Cross-Cutting Improvement Themes
Although each city had a unique story, there were seven key themes that wove across them:
- Effective leadership at all levels: Appointing or electing a key figure to drive through a change agenda;
- Data-driven reform: Using “big data” to identify and intervene where students are in danger of falling behind and identify the schools where performance was exceptionally good;
- Building coalitions for change: Forging strong coalitions of different stakeholders between parents, teachers, and professional bodies;
- Making teaching a career of choice for talented young people: Adopting innovative ways of attracting talented people into teaching;
- Combining high accountability with high levels of professional support: Increasing both accountability and support for teachers with improved training;
- New forms of government school provision: Applying pressure for change in underperforming schools; and
- An emphasis on school-to-school collaboration: Pairing strong schools with weaker schools, helping the latter improve.
Advocating for Detroit Children
At this pivotal moment, the collaboration needed for our collective vision for the children of Detroit is imperative. We value and require partnership and thought leadership across sectors to create the conditions needed to cultivate the brilliance of Detroit children.
As The Skillman Foundation fiercely champions Detroit youth, we understand that strong schools are only part of what is required to ensure kids have the love, support, and opportunities needed to thrive.
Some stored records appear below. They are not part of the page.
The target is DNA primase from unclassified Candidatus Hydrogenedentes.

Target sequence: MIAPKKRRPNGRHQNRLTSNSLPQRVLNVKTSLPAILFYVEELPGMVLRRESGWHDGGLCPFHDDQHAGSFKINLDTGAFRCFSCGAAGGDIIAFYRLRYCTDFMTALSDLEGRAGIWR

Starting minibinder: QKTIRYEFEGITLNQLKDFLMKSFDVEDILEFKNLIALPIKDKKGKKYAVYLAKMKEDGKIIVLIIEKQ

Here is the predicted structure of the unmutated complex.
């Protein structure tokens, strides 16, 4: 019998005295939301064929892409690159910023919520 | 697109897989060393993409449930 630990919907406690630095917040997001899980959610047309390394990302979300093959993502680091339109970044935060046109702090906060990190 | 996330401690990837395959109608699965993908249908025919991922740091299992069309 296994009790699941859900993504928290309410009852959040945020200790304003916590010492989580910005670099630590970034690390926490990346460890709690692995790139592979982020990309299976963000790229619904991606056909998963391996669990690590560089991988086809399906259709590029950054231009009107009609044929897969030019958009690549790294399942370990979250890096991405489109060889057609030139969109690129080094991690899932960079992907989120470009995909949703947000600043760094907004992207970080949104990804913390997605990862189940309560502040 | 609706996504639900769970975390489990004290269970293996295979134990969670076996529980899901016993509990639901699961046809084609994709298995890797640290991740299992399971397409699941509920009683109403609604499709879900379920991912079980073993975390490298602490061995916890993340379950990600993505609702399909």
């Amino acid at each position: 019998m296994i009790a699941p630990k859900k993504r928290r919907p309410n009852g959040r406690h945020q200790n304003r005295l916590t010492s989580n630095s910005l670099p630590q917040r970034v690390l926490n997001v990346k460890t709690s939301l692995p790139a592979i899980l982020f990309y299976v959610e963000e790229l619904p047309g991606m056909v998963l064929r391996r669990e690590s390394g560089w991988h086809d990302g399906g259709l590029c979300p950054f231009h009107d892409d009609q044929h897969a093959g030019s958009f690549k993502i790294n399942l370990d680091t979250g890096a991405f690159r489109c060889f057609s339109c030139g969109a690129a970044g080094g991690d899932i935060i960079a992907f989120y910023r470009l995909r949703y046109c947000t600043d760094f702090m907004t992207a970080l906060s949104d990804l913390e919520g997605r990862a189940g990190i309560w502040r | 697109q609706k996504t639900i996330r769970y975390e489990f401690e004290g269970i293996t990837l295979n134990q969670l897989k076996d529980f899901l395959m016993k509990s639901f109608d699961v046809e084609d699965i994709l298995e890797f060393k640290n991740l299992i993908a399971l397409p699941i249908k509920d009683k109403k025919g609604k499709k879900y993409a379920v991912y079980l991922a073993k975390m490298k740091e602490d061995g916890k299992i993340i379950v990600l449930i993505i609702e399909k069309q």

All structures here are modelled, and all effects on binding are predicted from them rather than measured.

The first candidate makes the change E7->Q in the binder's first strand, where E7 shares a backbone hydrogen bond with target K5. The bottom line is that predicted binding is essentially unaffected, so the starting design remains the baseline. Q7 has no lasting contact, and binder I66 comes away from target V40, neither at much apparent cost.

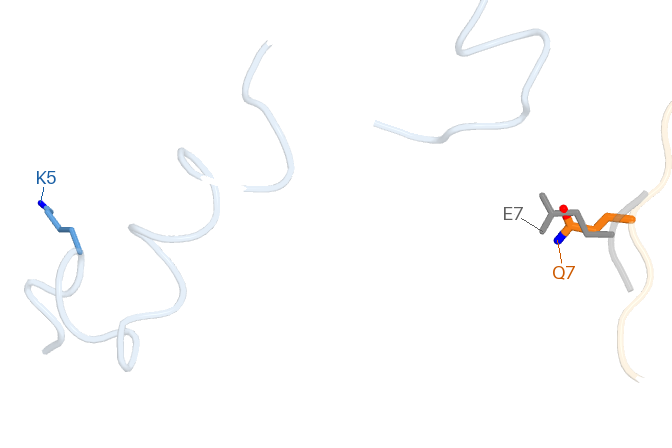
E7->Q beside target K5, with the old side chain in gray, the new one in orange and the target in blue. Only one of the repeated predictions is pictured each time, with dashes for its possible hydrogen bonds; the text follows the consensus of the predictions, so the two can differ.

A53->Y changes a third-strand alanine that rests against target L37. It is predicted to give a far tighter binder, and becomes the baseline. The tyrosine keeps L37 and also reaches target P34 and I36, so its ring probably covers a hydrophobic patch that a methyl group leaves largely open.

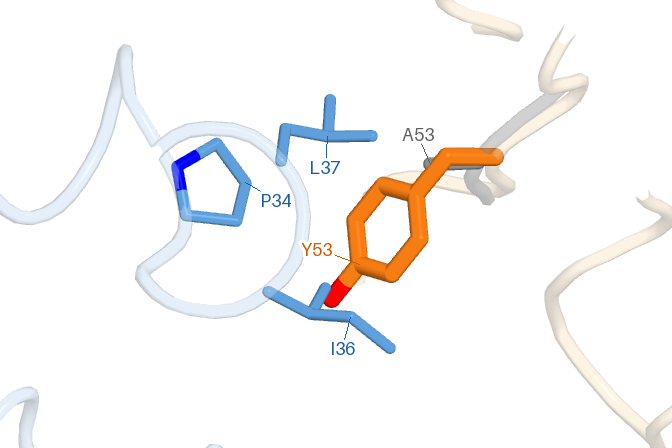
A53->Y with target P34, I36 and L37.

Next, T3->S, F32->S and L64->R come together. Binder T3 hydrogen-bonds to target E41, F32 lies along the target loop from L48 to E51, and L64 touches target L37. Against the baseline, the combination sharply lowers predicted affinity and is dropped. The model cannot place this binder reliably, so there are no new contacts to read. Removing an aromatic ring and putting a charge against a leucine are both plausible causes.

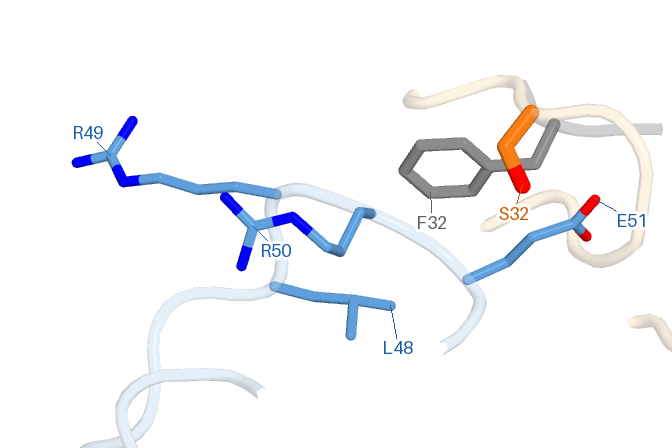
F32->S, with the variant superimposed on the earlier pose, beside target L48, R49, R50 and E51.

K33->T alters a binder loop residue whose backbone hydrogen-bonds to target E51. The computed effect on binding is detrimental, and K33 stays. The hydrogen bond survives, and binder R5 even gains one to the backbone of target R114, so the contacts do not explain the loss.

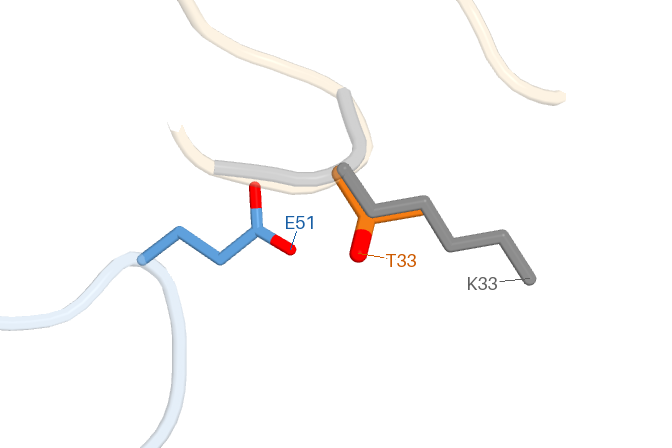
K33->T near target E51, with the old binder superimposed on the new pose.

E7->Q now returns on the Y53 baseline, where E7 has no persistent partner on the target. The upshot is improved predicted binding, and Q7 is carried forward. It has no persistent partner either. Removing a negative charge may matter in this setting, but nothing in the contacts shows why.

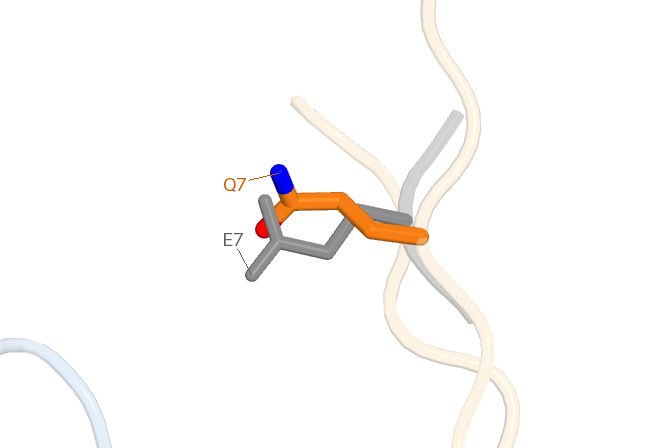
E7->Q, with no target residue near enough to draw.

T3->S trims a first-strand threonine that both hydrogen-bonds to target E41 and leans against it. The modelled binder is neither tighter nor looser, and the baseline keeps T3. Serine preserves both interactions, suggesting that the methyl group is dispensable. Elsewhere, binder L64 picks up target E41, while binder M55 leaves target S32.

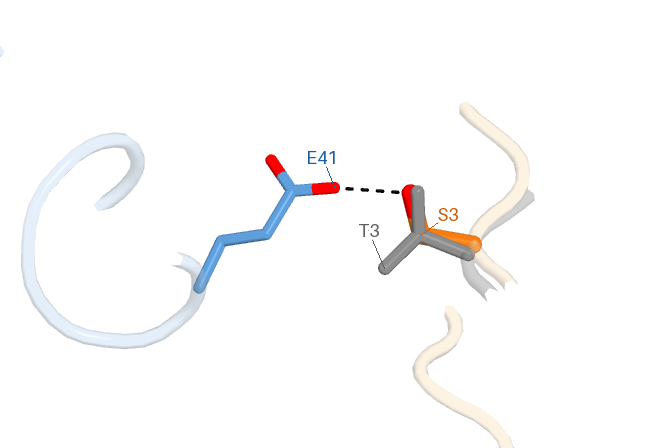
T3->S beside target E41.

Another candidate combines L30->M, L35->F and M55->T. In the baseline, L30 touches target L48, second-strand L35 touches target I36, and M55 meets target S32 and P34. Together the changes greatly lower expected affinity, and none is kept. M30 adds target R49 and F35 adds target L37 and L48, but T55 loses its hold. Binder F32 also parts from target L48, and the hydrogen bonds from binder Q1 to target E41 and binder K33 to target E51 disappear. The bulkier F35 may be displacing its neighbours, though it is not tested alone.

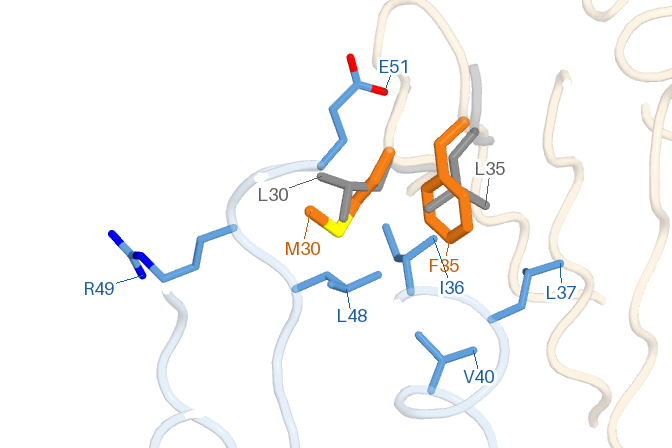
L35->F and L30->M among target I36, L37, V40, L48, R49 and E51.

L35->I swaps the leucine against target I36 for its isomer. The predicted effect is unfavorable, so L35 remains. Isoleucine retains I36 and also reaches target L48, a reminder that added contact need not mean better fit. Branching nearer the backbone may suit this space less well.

According to US News and World Reports’ 2020 Best Countries to Raise Kids and 2021 Best Places to Raise a Family, attributes measured include:
- Well-developed public education and quality high school education;
- Social justice; caring about human rights;
- Communities that value diversity and gender equality;
- Family-friendly; being seen as happy places;
- Safe communities with low crime;
- Top-notch health care access;
- Jobs & economic factors including the cost of living, average annual salary, and income equality;
- Transportation and commute;
- Communities’ overall well-being.
The list above are additional areas where we value partnership. Our children need parents with steady employment, safe secure neighborhoods, equitable access to high-quality health care, and family-friendly spaces.
The American Dream is dependent on equity. To make it obtainable for all, we need to redesign our systems to allow everyone to thrive and prosper.